Architecture is tied into the Capstone project of Brian Geiger, a computer science major and regular at the Game Research Lab. Geiger created a virtual reality “tour” of the Gambord Business and Information Technology Building. Put on a pair of VR goggles and you’re walking around the interior of the Gambord Building, examining the classrooms and overall floorplan. It’s an almost surreal experience – and an ideal tool for architects and real estate developers.

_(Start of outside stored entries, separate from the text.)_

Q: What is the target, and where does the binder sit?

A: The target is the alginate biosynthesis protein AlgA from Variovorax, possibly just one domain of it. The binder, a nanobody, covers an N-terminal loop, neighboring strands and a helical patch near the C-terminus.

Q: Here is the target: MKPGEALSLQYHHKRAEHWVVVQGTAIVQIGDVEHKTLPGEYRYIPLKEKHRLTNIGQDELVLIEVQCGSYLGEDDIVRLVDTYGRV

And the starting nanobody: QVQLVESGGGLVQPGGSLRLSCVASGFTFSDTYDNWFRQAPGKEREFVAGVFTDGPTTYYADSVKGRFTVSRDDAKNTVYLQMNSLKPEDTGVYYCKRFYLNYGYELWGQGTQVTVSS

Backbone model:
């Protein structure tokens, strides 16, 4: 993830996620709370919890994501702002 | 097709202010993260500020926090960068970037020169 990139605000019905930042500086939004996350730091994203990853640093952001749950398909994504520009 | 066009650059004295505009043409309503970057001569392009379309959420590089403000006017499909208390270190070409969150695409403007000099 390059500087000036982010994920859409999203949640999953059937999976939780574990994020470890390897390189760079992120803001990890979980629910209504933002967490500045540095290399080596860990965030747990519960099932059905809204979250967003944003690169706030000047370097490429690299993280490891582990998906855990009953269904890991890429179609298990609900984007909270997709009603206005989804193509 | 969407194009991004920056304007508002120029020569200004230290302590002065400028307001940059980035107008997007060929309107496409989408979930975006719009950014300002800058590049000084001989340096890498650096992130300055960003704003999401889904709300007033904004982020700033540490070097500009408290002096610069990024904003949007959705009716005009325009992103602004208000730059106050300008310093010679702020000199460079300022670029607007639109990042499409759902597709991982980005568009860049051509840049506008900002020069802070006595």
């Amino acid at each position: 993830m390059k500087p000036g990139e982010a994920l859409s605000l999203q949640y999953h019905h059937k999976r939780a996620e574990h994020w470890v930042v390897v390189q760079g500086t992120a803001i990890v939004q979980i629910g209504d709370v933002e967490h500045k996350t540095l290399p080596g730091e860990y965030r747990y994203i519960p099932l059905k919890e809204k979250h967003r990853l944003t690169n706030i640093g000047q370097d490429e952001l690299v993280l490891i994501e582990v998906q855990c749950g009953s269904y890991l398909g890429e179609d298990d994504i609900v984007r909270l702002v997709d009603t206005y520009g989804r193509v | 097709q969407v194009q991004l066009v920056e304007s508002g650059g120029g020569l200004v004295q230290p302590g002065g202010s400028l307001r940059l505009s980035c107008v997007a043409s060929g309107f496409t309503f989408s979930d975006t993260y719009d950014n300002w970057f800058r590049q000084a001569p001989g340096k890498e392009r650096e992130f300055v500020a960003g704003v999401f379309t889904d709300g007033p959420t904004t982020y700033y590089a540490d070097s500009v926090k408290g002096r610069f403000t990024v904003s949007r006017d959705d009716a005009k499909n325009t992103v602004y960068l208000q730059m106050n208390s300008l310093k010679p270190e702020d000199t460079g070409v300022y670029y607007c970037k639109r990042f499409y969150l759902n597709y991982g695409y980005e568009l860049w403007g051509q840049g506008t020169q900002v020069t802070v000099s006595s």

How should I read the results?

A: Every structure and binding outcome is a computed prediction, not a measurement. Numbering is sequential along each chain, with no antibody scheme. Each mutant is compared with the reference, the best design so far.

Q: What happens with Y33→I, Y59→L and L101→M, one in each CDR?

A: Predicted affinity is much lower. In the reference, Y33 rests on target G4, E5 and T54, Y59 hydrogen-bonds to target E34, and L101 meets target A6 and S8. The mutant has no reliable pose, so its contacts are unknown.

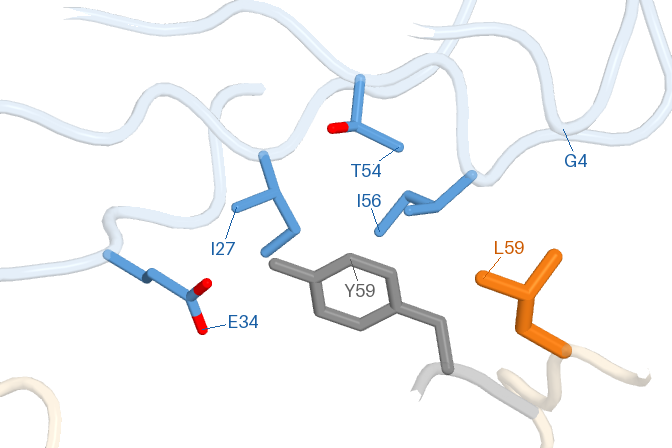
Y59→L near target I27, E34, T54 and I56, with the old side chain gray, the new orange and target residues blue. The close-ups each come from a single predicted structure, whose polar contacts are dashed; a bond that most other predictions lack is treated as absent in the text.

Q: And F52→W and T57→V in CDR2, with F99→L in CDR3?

Applications also go beyond the physical structure of a building itself. One of Eckhardt’s projects focuses on simulating sunlight in interior spaces. If you want to know, before building a house or building, what the lighting will look like in any particular room, put in the time-of-year and time-of-day. The sunlight for that moment and location comes through the windows of the digital interior, which is represented on the computer screen. Other applications focus on “virtual landscaping,” allowing developers to see what types of vegetation look like around the exterior.

The possibilities are numerous. The lab is still new and is supported by the Undergraduate Research and Opportunities Center (UROC), Cryteck’s VR First Initiative, Faceware Technologies, the School of Computing and Design and Pietroszek himself.

“Many people don’t realize the power of these new technologies – and how it can improve the quality of life,” Pietroszek said. “We are hoping to change that.”